Saturday, February 28, 2009

Little Deaths

It's difficult to believe--never mind, because it's not all that difficult to believe in these times--but The Rocky Mountain News, a landmark American newspaper in Denver that's been publishing for 150 years, since before the start of the Civil War, has folded. Gone kaput, belly up. Gone out of business. Here's a paper that's won four Pulitzer Prizes since 2000. I wonder how many people in Denver are going through the pains of losing one of their most trustworthy friends. It's difficult to put into words the kind of relationship a reader builds up with his newspaper, or with the magazines he habitually reads, for that matter. Something akin to love develops, I believe, especially if it's a relationship of long standing. Now think of all the little deaths that will occur today as regular subscribers experience their first morning without the companion that they've awoken to for all these years.

Sigh: it's a sign of our troubled, wrenching times. I think we're living in a time that's going to change the world's way of living irrevocably. (Maybe it's an arguable point, but that's my story and I'm sticking to it.) But, as is only human, as long as our own lives are not being whipsawed, as long as the wrenching things are happening to other people, not us or our families, the monumental changes going on all over the world will pass us by mostly unnoticed.

That's why it's good to notice the death of The Rocky Mountain News. Other papers are sure to follow. We need to be aware of how our neighbors are suffering . . .

2 comments:

Montag said...

Perhaps we were never taught how to value things properly.
We tended to spend more money for novelty than for quality; we tended to value celebrity over art.

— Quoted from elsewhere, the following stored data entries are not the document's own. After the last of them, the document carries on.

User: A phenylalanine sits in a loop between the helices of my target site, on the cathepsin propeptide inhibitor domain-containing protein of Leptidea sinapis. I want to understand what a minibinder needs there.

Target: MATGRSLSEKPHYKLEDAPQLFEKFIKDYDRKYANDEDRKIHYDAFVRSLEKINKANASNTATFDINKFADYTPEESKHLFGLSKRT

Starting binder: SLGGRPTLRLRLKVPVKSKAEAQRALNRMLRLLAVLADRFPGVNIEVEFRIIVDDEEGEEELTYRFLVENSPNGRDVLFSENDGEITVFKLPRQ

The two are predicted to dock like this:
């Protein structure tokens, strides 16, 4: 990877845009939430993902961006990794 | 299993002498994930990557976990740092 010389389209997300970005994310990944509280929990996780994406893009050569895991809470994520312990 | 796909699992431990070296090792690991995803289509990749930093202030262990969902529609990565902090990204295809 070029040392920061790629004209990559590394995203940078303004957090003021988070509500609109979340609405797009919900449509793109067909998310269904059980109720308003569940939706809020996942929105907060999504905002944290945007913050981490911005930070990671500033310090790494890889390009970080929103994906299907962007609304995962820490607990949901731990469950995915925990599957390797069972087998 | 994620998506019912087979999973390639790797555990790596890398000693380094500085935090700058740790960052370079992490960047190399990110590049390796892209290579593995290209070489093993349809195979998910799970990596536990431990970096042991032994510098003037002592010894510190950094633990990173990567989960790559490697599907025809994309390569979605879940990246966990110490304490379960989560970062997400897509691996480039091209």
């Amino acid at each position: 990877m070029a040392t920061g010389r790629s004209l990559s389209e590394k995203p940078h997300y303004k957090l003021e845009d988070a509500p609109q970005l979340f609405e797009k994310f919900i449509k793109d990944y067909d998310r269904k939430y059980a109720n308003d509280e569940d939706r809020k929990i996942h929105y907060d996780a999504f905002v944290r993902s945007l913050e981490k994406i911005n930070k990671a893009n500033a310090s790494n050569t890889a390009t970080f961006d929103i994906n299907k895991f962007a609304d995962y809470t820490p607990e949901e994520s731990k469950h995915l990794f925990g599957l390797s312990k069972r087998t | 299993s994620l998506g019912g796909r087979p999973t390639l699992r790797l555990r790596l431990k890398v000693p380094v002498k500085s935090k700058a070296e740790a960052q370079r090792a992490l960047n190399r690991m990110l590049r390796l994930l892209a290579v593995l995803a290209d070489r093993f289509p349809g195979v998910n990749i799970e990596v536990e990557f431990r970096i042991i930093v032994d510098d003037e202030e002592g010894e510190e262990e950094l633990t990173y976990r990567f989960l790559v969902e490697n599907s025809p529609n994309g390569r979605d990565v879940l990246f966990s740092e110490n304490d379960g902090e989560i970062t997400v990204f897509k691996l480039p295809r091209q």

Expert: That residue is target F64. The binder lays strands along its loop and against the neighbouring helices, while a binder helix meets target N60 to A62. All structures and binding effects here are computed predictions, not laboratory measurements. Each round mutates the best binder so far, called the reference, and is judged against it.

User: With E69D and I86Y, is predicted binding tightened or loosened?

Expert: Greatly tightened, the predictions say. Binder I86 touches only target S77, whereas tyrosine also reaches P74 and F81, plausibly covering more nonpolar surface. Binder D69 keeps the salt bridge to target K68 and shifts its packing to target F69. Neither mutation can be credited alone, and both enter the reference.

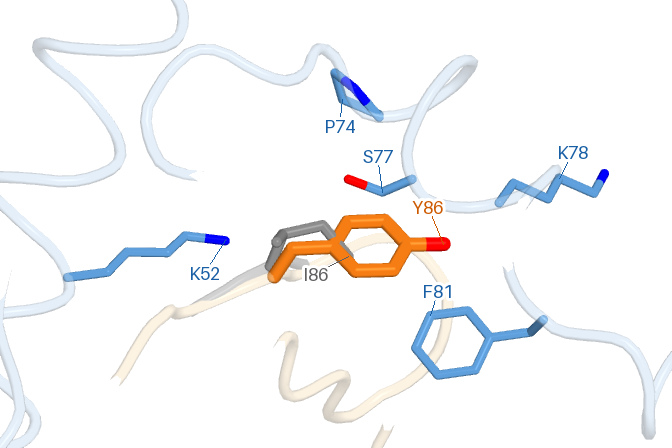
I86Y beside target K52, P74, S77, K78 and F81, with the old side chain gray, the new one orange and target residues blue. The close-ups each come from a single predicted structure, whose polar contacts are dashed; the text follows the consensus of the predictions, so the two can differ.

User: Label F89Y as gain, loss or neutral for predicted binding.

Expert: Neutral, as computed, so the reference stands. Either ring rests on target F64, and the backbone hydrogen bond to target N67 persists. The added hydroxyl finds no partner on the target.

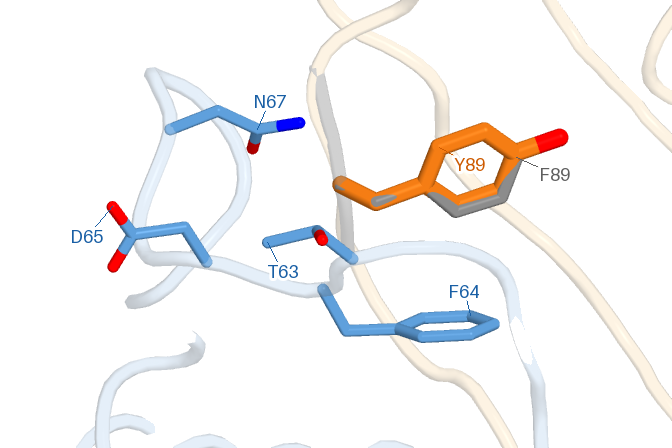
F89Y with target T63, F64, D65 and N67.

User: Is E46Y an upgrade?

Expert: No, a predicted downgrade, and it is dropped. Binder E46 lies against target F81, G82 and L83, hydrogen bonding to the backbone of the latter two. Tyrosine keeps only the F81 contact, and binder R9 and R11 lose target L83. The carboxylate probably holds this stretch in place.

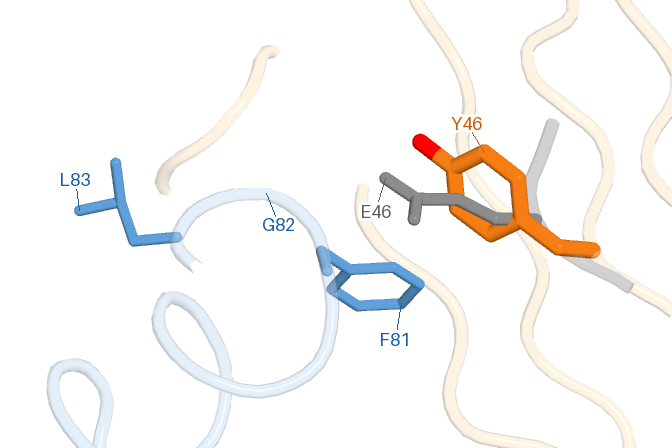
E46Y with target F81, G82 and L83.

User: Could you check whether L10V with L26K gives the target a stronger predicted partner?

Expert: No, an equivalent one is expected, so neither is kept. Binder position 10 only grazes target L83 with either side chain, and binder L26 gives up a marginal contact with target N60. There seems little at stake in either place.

We were taught as if we were slaves, and were not to be trusted with real knowledge.

So now we are slaves.
I feel like a slave.
And I look for someplace to run.

Unknown said...

All true. And we've become a nation of screen watchers. As we've discussed several times here, the decline in real literacy in the US is precipitous. The deaths of newspapers and magazines--I understand Newsweek is soon to undergo a transformation in an attempt to survive--is driven by technology, it's true. But we cannot discount the "don't know, don't care" syndrome either.